→ EXERCISE DESCRIPTION
Needed from the data below: all lines that contain the word "design".
+ + +
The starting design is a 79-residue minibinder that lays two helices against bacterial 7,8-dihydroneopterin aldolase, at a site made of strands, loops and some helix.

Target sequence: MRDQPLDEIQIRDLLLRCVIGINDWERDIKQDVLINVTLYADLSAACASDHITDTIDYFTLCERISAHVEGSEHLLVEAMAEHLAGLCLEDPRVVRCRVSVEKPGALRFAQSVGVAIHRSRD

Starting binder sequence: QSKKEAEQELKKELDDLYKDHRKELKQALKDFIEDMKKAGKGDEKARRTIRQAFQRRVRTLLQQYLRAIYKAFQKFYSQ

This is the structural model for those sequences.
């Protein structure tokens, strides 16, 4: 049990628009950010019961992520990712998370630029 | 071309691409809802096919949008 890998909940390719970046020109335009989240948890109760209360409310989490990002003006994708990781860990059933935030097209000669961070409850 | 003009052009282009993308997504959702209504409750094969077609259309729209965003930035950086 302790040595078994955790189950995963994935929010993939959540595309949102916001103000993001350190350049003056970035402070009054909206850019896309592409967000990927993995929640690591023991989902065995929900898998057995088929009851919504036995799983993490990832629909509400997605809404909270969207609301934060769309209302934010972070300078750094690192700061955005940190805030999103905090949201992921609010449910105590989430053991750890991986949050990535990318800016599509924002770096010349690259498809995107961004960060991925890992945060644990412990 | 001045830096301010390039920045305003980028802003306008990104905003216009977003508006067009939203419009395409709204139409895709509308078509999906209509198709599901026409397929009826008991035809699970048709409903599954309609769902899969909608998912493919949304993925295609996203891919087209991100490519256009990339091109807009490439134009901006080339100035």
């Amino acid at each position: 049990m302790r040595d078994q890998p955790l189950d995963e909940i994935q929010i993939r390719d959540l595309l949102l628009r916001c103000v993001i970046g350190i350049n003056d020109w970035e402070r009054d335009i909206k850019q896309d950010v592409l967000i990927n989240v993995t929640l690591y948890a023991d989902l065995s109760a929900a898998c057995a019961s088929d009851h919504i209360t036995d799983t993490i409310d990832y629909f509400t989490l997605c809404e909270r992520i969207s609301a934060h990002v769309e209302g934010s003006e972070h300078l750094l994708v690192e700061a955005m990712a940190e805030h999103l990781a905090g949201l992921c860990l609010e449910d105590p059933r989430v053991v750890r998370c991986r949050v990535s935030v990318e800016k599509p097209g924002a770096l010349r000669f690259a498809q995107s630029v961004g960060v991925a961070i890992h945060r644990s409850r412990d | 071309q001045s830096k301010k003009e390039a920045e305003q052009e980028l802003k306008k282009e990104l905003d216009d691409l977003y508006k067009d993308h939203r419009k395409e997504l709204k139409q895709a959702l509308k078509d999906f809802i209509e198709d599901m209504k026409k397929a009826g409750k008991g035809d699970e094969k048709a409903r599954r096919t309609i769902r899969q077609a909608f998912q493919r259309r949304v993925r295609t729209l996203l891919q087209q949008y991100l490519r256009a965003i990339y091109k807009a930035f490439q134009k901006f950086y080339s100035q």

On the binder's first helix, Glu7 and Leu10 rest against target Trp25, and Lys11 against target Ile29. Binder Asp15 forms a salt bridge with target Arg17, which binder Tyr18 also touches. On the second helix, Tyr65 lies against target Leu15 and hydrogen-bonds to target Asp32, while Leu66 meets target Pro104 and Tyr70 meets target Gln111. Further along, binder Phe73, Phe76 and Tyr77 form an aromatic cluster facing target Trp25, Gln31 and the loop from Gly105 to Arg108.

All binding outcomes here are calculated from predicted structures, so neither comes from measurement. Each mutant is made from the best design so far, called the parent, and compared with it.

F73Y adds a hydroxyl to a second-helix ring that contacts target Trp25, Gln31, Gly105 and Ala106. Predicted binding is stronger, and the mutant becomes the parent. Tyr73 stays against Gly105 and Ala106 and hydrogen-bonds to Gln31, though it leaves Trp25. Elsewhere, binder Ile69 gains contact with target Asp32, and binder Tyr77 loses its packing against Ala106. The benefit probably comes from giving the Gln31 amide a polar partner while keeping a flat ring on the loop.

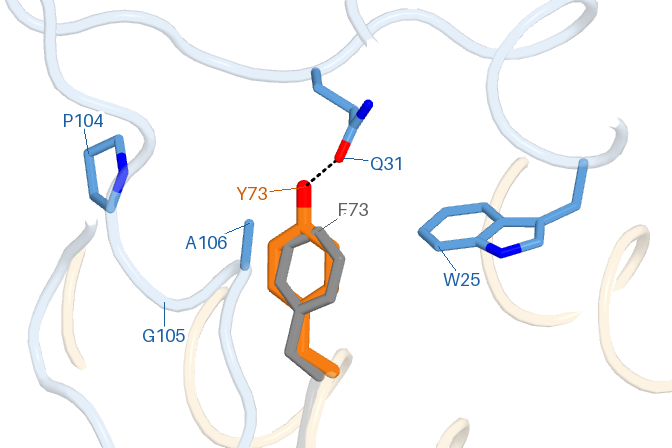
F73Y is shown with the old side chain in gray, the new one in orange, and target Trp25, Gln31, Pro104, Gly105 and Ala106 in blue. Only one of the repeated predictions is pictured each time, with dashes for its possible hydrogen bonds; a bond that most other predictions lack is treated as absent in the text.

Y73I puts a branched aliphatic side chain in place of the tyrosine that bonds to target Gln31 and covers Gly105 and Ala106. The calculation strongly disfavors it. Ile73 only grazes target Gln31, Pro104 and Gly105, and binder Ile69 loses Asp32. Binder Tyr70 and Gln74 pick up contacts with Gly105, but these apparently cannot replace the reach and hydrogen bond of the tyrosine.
+ + +
→ EXERCISE RESPONSE
The starting design is a 79-residue minibinder that lays two helices against bacterial 7,8-dihydroneopterin aldolase, at a site made of strands, loops and some helix.
All binding outcomes here are calculated from predicted structures, so neither comes from measurement. Each mutant is made from the best design so far, called the parent, and compared with it.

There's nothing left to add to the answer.